Okay, so I posted that Stalled thing on Monday. Then I gave myself a good, ol' fashioned ass-whoopin'. There was much internal swearing going on. It lasted about thirty seconds - which, in the scheme of an inter-brainial war, was pretty long. And after I said 'yes, ma'am' to myself and got my butt to work.
Some people would call this 'negative self-talk'. I probably called myself every name in the book. Told myself I was being stupid. Mentally shouted at myself. And it worked.

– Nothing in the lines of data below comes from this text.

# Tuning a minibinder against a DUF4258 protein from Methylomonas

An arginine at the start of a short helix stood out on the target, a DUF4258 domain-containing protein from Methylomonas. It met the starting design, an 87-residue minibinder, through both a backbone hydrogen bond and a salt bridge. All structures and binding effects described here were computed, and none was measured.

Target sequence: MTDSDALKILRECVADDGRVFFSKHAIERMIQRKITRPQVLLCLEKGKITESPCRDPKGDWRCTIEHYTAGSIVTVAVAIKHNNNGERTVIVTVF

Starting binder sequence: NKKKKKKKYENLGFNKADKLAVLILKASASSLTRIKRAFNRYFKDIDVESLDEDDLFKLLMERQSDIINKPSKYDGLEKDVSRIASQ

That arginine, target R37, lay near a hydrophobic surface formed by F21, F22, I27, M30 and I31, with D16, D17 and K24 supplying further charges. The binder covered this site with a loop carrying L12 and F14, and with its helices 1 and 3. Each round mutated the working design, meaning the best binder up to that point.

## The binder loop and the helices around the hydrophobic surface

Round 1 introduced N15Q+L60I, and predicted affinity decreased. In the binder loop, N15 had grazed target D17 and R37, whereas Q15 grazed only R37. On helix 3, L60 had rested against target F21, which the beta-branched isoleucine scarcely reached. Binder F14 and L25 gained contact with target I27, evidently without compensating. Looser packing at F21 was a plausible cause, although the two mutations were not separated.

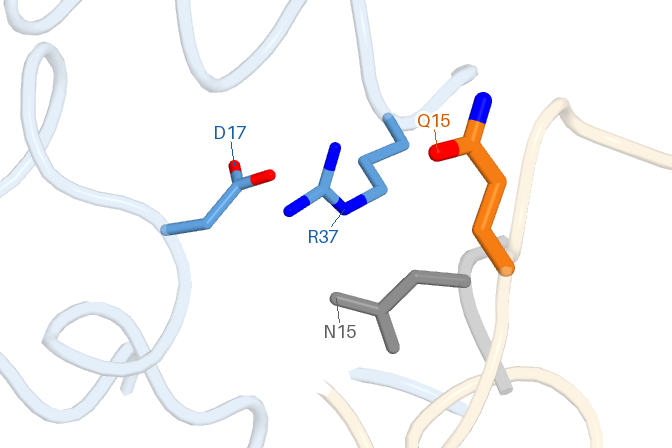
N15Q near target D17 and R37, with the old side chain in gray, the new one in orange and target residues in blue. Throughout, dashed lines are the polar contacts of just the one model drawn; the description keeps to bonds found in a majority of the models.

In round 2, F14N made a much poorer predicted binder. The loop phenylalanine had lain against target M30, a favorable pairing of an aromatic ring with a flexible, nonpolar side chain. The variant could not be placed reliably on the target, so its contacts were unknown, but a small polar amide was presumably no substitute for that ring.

Would I ever talk to someone else that way? Probably not. I'd get punched in the mouth. But this is me. I can't punch myself in the mouth. (Well, I could, but it would hurt and I'm not into pain.) I can also take it. It's not like I was saying anything that wasn't true at the time. I was being a whiny baby. I did need to get off my ass and get to work. I needed a little drill sergeant tactics to motivate me. General Patton stuff. I mentally slapped my own face.
I might need to do this again. And again. And again. Until it sticks. I did get like 4 chapters worth of edit notes down for Natural Causes and did 21 pages more on the read-through for Early Grave on Monday, so that's something. But I didn't do anything again yesterday. I went fishing instead.
:lifts booted foot threateningly aimed at own ass:
I will get some more work done today. Before I go fishing because, if I wait until after, the chances of working drop precipitously.
Have you ever had to kick your own ass? How'd that turn out for you?